Work required: In the listing that follows, the lines starting at the one containing "7. The predicted" and ending at the one containing "E50M is shown" are to be returned exactly, both boundary lines included, and no others.

Data section:
<<<<
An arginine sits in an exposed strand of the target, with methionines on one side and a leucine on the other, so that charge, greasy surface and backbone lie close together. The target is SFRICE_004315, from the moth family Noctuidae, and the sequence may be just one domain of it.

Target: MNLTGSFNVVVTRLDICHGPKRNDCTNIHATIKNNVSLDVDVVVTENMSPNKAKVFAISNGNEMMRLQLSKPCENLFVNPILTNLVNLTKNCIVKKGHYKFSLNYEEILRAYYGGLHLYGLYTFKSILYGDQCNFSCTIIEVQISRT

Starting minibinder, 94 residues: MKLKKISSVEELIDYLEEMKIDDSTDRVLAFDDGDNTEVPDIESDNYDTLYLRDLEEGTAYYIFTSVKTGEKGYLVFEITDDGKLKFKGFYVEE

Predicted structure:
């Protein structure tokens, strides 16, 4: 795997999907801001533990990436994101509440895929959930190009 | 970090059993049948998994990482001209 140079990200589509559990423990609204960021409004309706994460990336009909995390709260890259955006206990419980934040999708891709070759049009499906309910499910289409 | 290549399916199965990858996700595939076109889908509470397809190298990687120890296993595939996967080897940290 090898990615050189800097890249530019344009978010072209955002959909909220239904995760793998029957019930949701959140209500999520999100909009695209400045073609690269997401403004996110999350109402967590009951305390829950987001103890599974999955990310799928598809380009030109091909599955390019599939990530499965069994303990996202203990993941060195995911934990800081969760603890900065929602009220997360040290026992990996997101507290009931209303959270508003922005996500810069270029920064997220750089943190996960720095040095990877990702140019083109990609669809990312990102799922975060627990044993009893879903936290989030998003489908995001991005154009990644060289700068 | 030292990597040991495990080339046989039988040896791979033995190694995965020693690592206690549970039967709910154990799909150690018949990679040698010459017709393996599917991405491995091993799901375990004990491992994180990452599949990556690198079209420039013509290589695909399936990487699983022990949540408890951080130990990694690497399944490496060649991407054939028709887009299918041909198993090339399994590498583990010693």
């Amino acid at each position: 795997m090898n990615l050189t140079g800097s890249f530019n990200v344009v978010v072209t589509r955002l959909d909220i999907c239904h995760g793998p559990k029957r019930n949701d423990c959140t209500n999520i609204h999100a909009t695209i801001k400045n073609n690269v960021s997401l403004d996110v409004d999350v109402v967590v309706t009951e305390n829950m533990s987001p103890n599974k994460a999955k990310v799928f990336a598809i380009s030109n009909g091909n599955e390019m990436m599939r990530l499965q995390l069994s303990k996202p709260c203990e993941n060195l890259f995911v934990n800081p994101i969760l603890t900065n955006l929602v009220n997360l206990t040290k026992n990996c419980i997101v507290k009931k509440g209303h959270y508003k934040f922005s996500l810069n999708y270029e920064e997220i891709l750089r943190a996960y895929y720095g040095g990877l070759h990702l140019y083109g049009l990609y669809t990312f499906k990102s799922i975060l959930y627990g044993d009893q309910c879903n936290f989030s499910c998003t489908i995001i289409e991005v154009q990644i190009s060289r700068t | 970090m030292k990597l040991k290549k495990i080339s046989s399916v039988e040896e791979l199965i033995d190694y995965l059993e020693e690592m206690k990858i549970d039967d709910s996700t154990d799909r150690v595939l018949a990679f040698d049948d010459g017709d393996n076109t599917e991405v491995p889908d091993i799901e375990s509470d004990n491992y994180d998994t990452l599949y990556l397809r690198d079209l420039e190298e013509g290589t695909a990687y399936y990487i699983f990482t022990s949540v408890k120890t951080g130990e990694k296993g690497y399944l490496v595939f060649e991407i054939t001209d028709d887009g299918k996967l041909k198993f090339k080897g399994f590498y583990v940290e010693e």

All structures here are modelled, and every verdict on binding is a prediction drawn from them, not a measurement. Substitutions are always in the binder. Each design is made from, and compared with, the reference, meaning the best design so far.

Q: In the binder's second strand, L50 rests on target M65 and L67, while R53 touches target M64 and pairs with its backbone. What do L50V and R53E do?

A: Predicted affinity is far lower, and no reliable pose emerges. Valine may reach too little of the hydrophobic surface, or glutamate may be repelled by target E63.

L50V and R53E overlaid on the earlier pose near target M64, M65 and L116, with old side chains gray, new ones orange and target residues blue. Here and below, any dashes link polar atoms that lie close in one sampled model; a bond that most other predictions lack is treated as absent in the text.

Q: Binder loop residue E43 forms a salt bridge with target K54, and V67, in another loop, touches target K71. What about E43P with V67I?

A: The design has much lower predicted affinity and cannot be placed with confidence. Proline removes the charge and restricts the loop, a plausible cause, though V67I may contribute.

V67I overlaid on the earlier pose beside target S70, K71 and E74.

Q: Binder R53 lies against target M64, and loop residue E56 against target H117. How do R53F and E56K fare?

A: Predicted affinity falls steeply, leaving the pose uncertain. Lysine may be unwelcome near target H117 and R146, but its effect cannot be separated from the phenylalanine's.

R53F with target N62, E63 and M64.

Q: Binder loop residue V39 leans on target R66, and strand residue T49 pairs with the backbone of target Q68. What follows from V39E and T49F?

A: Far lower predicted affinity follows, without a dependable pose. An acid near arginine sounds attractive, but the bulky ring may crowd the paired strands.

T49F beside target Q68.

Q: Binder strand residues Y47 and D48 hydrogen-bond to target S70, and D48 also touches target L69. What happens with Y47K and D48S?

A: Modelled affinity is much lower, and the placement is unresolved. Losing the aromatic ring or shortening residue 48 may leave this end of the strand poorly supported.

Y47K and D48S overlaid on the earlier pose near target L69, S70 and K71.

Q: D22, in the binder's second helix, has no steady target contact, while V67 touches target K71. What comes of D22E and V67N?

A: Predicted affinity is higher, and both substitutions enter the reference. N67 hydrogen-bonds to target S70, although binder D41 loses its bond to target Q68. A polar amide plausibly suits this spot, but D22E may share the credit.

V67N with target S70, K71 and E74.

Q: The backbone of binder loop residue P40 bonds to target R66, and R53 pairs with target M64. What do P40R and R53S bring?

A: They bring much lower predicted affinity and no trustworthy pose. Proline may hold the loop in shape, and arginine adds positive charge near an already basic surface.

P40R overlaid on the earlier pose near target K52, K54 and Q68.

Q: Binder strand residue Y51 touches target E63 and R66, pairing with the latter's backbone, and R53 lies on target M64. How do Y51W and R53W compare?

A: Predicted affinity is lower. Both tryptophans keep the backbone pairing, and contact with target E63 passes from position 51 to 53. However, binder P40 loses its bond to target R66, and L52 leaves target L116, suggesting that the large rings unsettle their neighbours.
>>>>
<<<<
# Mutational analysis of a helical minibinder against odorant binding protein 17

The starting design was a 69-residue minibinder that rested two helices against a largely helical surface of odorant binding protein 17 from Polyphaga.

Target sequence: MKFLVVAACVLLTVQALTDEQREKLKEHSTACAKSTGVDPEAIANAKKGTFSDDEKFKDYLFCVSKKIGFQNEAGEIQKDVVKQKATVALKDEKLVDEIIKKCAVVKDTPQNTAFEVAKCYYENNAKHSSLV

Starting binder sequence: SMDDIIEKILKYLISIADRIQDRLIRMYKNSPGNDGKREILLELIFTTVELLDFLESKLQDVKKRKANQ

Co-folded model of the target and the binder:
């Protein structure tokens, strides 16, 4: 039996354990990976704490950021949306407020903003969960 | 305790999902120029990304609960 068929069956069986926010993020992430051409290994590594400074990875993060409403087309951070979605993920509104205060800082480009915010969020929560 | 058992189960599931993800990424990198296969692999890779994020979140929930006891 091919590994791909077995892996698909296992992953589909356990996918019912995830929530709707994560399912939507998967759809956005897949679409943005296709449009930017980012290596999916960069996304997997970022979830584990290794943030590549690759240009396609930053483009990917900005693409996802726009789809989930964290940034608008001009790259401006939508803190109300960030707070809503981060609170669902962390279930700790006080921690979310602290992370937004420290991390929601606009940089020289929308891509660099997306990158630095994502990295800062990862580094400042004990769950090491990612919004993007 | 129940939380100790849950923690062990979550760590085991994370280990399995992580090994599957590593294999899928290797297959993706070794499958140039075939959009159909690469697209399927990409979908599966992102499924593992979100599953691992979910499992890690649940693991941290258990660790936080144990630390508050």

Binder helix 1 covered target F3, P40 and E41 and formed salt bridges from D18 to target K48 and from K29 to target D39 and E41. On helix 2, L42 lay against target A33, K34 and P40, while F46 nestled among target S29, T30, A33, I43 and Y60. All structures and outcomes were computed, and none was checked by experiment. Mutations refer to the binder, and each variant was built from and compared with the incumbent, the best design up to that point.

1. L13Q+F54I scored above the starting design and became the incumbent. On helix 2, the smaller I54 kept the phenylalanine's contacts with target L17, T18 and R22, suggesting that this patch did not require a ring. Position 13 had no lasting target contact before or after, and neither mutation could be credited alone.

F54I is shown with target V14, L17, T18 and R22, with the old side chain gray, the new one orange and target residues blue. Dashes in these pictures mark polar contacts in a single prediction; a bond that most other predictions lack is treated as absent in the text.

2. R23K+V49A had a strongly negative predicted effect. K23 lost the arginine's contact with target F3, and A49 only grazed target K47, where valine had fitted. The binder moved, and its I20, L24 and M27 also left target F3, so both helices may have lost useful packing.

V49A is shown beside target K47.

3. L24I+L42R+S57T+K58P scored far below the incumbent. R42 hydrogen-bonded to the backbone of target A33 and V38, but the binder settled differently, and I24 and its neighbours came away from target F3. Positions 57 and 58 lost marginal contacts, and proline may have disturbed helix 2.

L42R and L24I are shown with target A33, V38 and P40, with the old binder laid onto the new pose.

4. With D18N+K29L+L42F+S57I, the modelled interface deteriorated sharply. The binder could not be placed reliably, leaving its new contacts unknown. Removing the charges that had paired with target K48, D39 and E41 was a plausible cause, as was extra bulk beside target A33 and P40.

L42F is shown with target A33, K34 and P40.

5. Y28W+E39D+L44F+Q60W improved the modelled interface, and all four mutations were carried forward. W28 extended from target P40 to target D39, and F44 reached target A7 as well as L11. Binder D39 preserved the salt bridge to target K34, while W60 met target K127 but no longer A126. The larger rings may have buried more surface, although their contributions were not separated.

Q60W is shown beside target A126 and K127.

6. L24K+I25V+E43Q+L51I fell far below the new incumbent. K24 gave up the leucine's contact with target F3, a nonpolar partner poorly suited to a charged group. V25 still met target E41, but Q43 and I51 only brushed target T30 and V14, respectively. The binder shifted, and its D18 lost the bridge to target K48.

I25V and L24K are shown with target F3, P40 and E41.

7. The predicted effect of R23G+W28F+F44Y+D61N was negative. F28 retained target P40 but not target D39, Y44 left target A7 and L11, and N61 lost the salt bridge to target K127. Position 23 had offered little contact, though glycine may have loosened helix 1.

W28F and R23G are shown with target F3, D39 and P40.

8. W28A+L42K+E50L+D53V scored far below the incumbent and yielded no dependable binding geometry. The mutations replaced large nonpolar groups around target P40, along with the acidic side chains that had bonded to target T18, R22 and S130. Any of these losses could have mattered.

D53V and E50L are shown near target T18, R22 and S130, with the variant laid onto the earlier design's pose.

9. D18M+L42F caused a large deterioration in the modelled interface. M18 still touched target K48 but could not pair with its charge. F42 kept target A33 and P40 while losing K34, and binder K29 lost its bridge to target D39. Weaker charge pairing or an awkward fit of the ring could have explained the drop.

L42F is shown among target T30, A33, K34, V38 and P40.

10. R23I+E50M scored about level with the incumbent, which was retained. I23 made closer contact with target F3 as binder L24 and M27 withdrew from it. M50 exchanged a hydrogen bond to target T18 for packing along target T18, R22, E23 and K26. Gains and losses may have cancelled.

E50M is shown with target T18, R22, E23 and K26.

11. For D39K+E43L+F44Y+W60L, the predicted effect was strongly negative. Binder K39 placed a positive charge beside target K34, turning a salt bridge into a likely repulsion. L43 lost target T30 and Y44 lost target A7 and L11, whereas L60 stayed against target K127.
>>>>
Exercise solution:
7. The predicted effect of R23G+W28F+F44Y+D61N was negative. F28 retained target P40 but not target D39, Y44 left target A7 and L11, and N61 lost the salt bridge to target K127. Position 23 had offered little contact, though glycine may have loosened helix 1.

W28F and R23G are shown with target F3, D39 and P40.

8. W28A+L42K+E50L+D53V scored far below the incumbent and yielded no dependable binding geometry. The mutations replaced large nonpolar groups around target P40, along with the acidic side chains that had bonded to target T18, R22 and S130. Any of these losses could have mattered.

D53V and E50L are shown near target T18, R22 and S130, with the variant laid onto the earlier design's pose.

9. D18M+L42F caused a large deterioration in the modelled interface. M18 still touched target K48 but could not pair with its charge. F42 kept target A33 and P40 while losing K34, and binder K29 lost its bridge to target D39. Weaker charge pairing or an awkward fit of the ring could have explained the drop.

L42F is shown among target T30, A33, K34, V38 and P40.

10. R23I+E50M scored about level with the incumbent, which was retained. I23 made closer contact with target F3 as binder L24 and M27 withdrew from it. M50 exchanged a hydrogen bond to target T18 for packing along target T18, R22, E23 and K26. Gains and losses may have cancelled.

E50M is shown with target T18, R22, E23 and K26.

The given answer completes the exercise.